A historian and an anthropologist come together to speak on Kashmir—a picturesque Himalayan region with a longstanding self-determination movement (Tehreek)—which has been subjected to several interstate wars between India and Pakistan, and persistent violence. Hafsa’s talk will focus on how Kashmir's disputed political status engendered a particular form of developmentalism in the 1950s and 1960s, and the implications this had for the period of State-formation in the aftermath of the region’s contested accession around the time of partition of the Indian subcontinent. Junaid’s research covers the themes of military occupation, space, memory, and political subjectivity in Kashmir since the late 1980’s when Tehreek became a mass movement and an armed struggle. Together, the two presentations will cover post-1947 developments in Kashmir, to not only highlight the development of State institutions and their workings in a legally disputed and militarized context, but also the mechanisms by which people negotiate the precarity of such political forms and also propose alternative political visions.

Hafsa Kanjwal is Assistant Professor of History at Lafayette College. She completed her PhD in history and women’s studies at the University of Michigan at Ann Arbor, focusing on contemporary Kashmiri history. Her interests include: South Asia, Kashmir, Islam, Women’s and Gender Studies, Islam in America.
Kanjwal has written on Kashmir for a variety of news outlets including The Washington Post, Al Jazeera America, Kindle Magazine, Foreign Policy Magazine, Kashmir Life, Kashmir Ink, and the Al Jazeera Center for Study. She has spoken on Kashmir for Al Jazeera English's The Stream and Inside Story news programs. 

Mohamad Junaid is Visiting Assistant Professor at Hobart and William Smith Colleges. He completed his PhD in Cultural Anthropology at the Graduate Center, City University of New York. His writings focus on military occupation, space, memory, martyrdom, and violence in Kashmir. 

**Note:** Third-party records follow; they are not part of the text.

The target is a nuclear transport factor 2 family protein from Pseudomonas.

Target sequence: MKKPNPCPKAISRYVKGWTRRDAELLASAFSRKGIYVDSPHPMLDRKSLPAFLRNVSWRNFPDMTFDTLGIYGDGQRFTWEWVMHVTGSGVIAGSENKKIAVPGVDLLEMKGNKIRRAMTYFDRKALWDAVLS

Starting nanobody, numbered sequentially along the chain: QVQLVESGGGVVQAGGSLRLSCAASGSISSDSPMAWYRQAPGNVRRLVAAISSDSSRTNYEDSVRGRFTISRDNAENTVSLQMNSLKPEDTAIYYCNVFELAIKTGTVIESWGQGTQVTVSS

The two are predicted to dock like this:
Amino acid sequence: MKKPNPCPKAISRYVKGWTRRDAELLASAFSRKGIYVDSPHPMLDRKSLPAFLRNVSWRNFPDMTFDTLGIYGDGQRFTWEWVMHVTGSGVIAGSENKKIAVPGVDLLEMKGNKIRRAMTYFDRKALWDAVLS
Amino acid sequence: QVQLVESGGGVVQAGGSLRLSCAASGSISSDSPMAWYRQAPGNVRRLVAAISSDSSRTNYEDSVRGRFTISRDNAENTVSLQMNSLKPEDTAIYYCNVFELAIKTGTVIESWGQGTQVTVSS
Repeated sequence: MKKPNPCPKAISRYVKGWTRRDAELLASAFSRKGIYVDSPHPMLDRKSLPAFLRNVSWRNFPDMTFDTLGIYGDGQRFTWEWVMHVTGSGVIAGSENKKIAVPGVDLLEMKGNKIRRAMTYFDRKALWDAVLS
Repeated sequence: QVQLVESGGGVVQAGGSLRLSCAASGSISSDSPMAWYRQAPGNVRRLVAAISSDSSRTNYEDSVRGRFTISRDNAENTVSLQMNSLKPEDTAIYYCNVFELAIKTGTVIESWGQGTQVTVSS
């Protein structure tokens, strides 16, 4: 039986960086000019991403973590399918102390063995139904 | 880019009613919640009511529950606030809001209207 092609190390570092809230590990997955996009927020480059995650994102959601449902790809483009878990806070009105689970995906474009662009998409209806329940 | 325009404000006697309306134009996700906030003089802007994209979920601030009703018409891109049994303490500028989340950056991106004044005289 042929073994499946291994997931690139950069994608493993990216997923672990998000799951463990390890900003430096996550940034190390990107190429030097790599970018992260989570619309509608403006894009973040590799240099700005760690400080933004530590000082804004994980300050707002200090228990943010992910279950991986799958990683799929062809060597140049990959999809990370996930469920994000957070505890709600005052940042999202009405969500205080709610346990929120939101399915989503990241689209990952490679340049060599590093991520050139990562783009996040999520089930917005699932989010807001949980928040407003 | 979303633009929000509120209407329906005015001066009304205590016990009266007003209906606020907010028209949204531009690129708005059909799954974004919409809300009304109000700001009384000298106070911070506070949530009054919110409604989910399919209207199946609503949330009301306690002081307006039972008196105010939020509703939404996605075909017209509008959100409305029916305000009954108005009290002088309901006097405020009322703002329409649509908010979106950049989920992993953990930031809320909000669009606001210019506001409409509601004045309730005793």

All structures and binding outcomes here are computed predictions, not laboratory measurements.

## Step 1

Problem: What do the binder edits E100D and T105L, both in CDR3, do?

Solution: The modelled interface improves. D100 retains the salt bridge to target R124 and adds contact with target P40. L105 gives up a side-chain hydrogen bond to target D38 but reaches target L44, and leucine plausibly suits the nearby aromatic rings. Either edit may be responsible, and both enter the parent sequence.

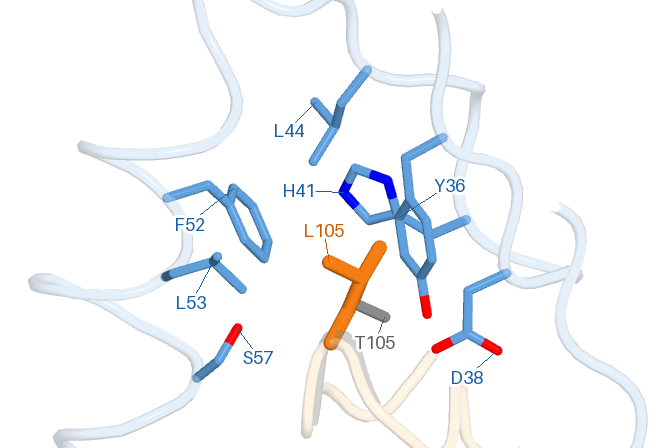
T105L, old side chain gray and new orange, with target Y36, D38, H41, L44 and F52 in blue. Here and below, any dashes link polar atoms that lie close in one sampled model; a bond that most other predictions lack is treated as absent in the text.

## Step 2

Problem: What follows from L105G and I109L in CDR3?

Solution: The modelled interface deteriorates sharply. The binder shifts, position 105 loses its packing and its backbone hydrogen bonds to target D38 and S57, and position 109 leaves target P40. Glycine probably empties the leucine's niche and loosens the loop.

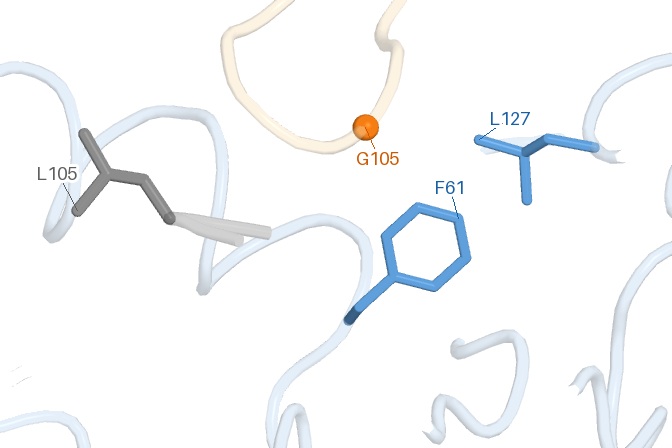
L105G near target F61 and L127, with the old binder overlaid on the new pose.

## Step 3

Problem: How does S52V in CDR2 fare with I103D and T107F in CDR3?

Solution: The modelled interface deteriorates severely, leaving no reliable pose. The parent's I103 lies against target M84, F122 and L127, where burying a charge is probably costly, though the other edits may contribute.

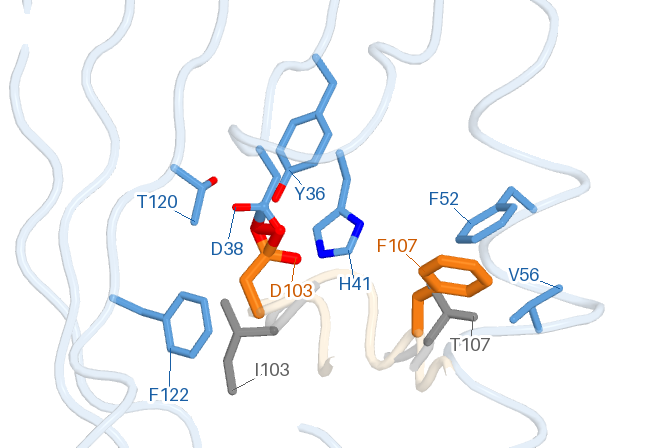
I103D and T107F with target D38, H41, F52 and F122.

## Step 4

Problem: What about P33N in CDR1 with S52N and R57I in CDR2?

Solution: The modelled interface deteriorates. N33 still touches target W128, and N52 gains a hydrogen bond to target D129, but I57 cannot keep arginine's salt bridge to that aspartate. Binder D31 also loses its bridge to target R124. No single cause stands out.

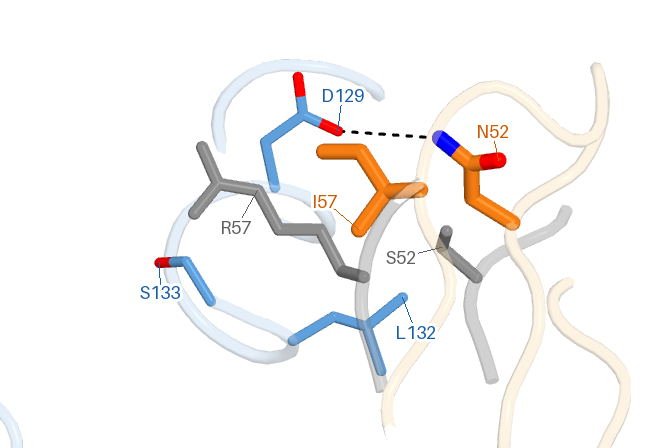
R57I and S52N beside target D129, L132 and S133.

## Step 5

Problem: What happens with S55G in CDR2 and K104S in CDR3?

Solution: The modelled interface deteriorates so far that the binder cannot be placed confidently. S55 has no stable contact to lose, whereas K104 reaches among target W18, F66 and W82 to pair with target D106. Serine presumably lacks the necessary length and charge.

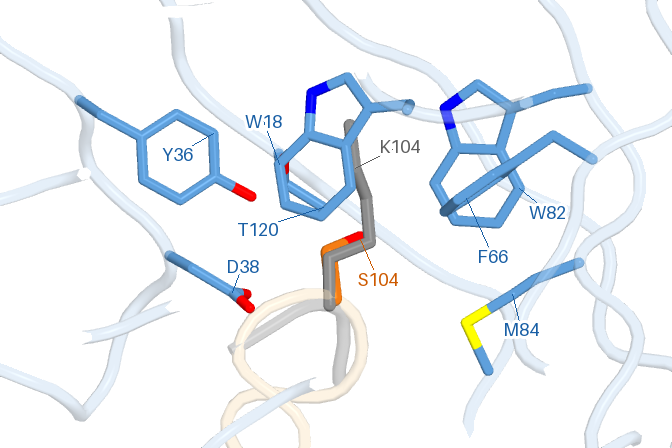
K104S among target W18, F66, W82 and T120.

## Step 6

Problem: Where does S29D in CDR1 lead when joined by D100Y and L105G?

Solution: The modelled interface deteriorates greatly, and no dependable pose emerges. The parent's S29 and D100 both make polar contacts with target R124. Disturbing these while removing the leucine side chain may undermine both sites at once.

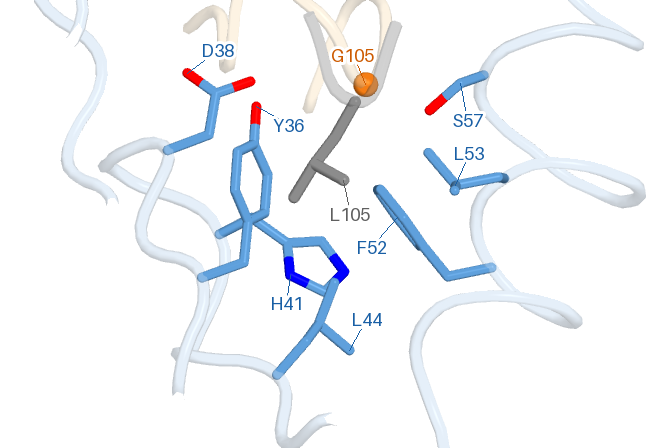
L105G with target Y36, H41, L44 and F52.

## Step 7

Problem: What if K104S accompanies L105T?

Junaid has contributed to edited volumes; Everyday Occupations: Experiencing Militarism in South Asia and the Middle East (2013); Until My Freedom Has Come: The New Intifada in Kashmir (2012); Of Occupation and Resistance (2013); The Hanging of Afzal Guru (2013); and They Gave Us Blood: Normalcy, Sacrifice, and Terror in Kashmir (forthcoming). His essays have also appeared in Economic and Political Weekly, Greater Kashmir, Kashmir Reader, Aljazeera, Tehelka, and Guernica.